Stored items
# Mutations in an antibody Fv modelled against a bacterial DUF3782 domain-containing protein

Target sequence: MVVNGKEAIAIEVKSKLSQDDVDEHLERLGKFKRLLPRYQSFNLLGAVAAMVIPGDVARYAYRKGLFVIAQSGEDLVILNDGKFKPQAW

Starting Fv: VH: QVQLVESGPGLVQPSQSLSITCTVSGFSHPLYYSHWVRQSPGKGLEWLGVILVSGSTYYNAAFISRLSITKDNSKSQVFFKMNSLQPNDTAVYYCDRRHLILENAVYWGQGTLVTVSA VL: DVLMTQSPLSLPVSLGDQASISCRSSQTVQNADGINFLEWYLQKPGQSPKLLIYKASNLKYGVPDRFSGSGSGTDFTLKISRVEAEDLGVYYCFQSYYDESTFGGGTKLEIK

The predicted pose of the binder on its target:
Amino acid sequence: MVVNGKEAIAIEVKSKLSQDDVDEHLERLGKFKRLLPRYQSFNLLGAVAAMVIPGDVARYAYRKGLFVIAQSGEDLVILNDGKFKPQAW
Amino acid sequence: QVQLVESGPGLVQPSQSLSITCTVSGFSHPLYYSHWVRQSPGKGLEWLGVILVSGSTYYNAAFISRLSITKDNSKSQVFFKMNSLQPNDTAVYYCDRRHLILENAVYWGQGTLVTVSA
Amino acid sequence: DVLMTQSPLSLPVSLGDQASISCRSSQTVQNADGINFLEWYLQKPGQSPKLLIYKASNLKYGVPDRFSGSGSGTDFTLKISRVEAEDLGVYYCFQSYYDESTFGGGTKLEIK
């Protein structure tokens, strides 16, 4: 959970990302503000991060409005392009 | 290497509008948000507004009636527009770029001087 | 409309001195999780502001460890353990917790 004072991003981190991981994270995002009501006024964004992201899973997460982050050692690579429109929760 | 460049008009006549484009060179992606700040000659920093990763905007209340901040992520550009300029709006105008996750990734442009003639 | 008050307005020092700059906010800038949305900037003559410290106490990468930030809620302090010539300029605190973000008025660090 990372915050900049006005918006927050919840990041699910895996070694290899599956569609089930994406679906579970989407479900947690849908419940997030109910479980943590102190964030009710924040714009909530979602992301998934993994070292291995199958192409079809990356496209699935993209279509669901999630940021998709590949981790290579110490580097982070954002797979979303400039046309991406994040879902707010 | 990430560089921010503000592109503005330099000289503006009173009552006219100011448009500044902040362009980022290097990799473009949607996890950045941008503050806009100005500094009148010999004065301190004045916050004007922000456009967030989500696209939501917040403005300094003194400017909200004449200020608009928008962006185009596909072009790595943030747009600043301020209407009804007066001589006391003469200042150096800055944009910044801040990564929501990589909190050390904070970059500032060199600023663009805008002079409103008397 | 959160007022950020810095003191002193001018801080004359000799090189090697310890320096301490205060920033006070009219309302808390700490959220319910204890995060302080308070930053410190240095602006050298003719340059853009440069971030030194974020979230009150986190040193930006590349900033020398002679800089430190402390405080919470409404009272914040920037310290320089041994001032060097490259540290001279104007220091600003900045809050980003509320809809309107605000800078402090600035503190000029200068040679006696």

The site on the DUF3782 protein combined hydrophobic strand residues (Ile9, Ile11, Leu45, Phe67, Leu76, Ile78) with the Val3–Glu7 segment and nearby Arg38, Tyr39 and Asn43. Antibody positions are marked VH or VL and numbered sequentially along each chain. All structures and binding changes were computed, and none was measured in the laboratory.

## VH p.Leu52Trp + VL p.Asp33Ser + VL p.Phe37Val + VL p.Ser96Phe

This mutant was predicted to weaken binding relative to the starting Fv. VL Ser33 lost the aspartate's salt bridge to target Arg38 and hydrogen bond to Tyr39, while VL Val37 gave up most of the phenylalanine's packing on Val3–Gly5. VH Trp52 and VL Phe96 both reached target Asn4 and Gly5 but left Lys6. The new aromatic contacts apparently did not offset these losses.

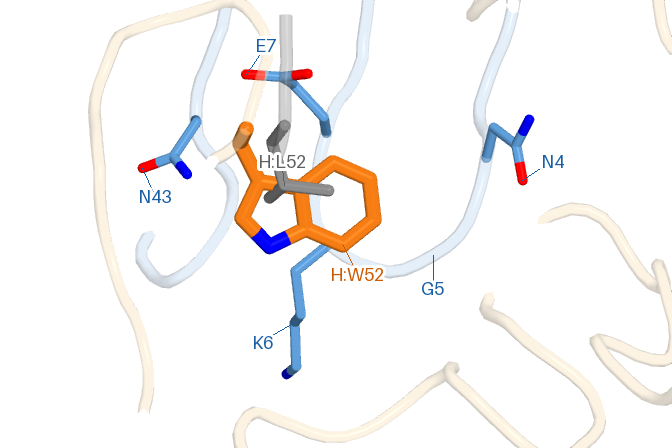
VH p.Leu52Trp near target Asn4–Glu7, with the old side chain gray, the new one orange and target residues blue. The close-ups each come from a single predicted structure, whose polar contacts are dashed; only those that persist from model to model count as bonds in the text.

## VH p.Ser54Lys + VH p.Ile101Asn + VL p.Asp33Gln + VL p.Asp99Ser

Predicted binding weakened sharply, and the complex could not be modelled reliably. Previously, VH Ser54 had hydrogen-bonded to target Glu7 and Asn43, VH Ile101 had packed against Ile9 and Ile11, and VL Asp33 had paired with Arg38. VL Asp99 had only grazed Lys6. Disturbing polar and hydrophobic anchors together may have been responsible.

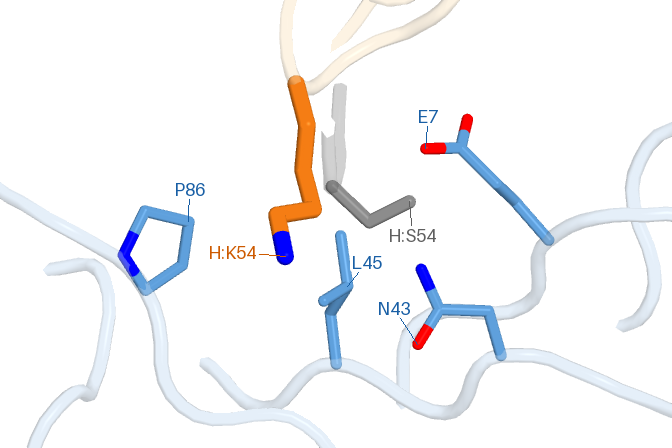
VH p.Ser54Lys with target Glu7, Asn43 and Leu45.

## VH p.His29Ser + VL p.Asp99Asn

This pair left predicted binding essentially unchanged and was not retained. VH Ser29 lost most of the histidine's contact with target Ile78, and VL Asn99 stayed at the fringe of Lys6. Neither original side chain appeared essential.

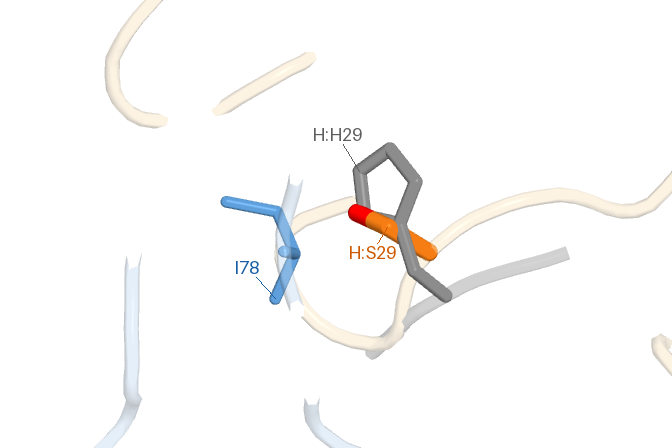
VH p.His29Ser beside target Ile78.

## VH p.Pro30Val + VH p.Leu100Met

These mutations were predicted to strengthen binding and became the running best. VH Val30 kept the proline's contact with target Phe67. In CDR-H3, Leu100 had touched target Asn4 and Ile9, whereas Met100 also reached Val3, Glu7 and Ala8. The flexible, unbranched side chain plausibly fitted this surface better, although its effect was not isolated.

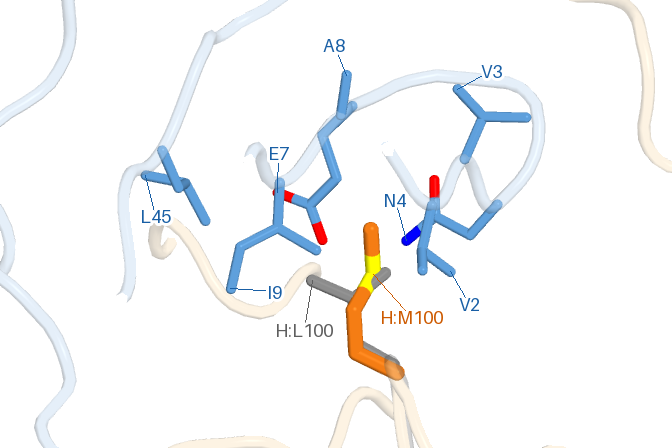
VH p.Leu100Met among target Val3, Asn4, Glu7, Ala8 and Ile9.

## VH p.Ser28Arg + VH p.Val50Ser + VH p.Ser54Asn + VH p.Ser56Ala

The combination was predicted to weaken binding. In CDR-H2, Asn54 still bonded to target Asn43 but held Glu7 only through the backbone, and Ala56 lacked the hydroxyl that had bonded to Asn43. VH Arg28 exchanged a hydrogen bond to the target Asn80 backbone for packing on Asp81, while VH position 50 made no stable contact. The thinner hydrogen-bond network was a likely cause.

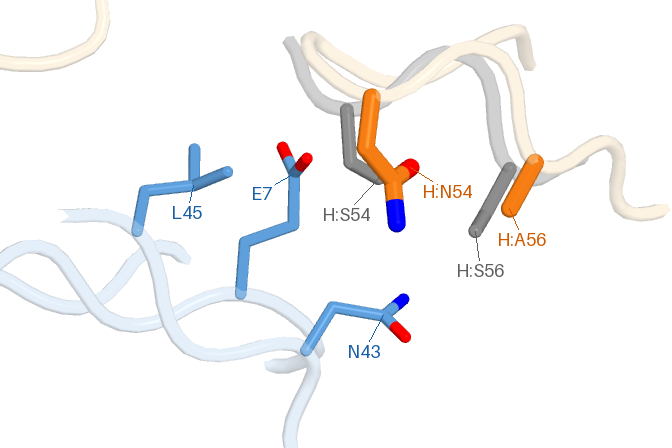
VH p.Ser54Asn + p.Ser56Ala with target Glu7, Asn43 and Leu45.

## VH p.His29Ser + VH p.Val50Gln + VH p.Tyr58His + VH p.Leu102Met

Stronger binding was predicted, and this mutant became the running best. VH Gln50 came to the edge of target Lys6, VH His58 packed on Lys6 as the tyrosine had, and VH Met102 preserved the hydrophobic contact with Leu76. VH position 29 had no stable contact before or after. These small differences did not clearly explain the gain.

### Task to complete
Look through the data above. Find each line with the string "that" and copy it.

### Written reply
VH p.Leu52Trp near target Asn4–Glu7, with the old side chain gray, the new one orange and target residues blue. The close-ups each come from a single predicted structure, whose polar contacts are dashed; only those that persist from model to model count as bonds in the text.
The combination was predicted to weaken binding. In CDR-H2, Asn54 still bonded to target Asn43 but held Glu7 only through the backbone, and Ala56 lacked the hydroxyl that had bonded to Asn43. VH Arg28 exchanged a hydrogen bond to the target Asn80 backbone for packing on Asp81, while VH position 50 made no stable contact. The thinner hydrogen-bond network was a likely cause.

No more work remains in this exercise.